According to study researchers, the ability of PVI to predict the effects of PEEP may allow physicians to ‘optimize the respiratory uptake in oxygen and its delivery to the tissues.’ It is critically important for clinicians to accurately determine whether the addition of PEEP, a ventilator setting that can alter cardiac output (the amount of blood the heart pumps), will have positive or negative hemodynamic effects.

PEEP can be beneficial if it improves PaO2 (arterial oxygenation and oxygen delivery during anesthesia) by opening collapsed alveoli to increase gas exchange, but harmful if it decreases blood flow to the tissues (most often measured as cardiac output).

Masimo PVI has been shown on multiple clinical studies to continuously and noninvasively predict fluid responsiveness in mechanically-ventilated patients under general anesthesia. However, researchers in the study approached the relationship between PVI and fluid responsiveness in the reverse manner from which it is usually evaluated. Instead of looking at whether PVI predicts a positive response by the patient, they evaluated whether PVI predicated a negative response (decreased preload) with the addition of PEEP.

Researchers from the Louis Pradel Hospital, department of anesthesiology and intensive Care, in Lyon, France, and the University of California, Irvine, School of Medicine in Irvine, California, studied 21 mechanically-ventilated and sedated patients in the postoperative period after coronary artery bypass graft (CABG) surgery.

Researchers have concluded from the study that Masimo PVI may be ‘useful in automatically and noninvasively detecting the hemodynamic effects of PEEP when VT is > 8 mL/kg in ventilated and sedated patients with acceptable sensitivity and specificity.’

Masimo said that the current study reinforces the value of PVI compared to invasive measures and highlights PVI’s value for reliably detecting the hemodynamic effects of PEEP and predicting hemodynamic instability.
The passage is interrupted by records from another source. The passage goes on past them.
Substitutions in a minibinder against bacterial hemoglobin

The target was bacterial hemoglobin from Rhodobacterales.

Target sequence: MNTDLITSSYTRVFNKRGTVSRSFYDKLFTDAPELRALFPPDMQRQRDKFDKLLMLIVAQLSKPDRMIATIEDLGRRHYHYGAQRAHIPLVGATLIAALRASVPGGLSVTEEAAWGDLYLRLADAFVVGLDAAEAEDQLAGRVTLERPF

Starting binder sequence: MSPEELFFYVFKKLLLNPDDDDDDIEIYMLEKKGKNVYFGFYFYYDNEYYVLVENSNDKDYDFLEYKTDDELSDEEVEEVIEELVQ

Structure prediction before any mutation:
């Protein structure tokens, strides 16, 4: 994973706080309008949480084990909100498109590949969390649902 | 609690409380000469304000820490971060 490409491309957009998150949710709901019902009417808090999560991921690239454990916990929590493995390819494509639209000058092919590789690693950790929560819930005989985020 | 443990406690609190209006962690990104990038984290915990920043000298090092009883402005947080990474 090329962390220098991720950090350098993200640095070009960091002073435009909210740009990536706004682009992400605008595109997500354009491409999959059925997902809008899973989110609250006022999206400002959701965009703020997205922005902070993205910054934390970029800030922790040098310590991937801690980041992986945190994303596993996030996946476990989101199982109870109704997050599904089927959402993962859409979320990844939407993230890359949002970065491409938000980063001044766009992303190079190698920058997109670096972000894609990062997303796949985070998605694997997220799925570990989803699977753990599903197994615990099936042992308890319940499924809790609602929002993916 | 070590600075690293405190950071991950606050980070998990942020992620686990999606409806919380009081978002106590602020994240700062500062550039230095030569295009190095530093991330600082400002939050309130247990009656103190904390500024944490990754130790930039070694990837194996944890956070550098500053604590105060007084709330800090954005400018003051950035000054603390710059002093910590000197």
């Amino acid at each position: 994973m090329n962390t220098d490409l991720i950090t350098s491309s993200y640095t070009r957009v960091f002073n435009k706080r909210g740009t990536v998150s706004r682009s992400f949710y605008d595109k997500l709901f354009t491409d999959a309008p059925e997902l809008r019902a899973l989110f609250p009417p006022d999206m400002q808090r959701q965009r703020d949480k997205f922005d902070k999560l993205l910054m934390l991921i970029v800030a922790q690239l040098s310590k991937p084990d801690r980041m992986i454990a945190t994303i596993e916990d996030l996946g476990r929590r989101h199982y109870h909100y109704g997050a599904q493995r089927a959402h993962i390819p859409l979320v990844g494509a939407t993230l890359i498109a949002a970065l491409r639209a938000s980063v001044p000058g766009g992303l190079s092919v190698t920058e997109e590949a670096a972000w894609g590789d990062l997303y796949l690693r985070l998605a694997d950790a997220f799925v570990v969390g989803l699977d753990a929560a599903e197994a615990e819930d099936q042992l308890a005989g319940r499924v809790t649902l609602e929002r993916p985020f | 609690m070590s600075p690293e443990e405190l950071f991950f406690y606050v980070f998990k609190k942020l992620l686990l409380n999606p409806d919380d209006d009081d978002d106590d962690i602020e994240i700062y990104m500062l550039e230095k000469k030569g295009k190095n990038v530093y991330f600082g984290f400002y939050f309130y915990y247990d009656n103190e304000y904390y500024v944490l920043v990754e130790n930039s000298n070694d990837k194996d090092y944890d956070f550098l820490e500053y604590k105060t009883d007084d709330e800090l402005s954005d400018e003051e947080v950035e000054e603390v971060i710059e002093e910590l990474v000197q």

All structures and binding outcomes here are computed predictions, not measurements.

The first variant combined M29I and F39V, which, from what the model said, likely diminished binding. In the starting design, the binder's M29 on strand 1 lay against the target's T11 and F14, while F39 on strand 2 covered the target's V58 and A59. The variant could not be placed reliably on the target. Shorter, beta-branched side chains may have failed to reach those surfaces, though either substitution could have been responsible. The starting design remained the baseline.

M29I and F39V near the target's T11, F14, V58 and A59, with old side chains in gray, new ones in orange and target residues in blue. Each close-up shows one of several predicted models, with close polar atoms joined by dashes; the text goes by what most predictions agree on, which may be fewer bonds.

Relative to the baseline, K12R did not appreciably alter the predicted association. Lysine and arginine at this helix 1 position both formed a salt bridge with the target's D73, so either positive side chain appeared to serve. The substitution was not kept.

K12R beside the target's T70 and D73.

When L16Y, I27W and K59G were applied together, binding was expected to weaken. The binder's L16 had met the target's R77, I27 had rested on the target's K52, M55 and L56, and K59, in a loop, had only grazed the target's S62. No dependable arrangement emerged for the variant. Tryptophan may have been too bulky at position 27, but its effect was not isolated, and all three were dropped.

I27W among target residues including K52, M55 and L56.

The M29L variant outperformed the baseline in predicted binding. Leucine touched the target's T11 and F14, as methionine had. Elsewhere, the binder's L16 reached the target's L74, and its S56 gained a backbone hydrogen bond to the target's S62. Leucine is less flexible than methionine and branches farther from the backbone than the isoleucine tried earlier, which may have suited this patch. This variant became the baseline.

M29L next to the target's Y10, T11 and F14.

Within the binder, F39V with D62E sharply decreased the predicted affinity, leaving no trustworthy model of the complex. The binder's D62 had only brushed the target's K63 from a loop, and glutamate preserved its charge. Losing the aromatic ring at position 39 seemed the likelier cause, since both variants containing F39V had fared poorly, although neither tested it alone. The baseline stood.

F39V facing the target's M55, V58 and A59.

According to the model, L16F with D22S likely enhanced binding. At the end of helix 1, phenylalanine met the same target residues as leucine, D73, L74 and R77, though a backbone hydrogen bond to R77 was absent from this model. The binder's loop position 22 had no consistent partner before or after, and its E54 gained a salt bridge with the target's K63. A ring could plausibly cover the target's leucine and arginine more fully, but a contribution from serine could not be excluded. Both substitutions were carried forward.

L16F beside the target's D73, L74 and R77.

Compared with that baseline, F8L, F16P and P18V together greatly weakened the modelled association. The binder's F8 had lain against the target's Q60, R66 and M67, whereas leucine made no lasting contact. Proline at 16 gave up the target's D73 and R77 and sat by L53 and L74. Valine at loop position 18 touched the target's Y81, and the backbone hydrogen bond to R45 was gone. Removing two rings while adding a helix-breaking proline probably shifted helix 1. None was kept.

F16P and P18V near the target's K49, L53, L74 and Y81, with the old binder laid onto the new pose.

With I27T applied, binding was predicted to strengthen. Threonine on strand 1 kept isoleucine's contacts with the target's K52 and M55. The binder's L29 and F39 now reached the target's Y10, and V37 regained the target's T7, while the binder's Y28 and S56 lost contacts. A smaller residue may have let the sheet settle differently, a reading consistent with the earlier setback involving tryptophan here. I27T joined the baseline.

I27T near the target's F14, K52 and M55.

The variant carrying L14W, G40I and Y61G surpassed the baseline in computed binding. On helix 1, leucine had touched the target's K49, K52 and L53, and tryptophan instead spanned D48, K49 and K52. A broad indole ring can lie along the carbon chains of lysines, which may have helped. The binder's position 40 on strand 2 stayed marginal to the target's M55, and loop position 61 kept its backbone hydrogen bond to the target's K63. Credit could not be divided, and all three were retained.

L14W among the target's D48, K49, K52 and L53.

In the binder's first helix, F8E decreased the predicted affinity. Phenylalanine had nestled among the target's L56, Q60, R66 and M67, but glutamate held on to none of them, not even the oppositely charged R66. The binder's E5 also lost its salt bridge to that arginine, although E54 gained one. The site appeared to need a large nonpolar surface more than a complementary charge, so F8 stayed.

PVI is available as part of Masimo Rainbow SET Pulse CO-Oximetry a breakthrough noninvasive blood constituent monitoring platform capable of measuring multiple blood constituents that previously required invasive procedures, including: total hemoglobin (SpHb), oxygen content (SpOC), carboxyhemoglobin (SpCO), methemoglobin (SpMet), and PVI, in addition to oxyhemoglobin (SpO2), pulse rate (PR), and perfusion index (PI).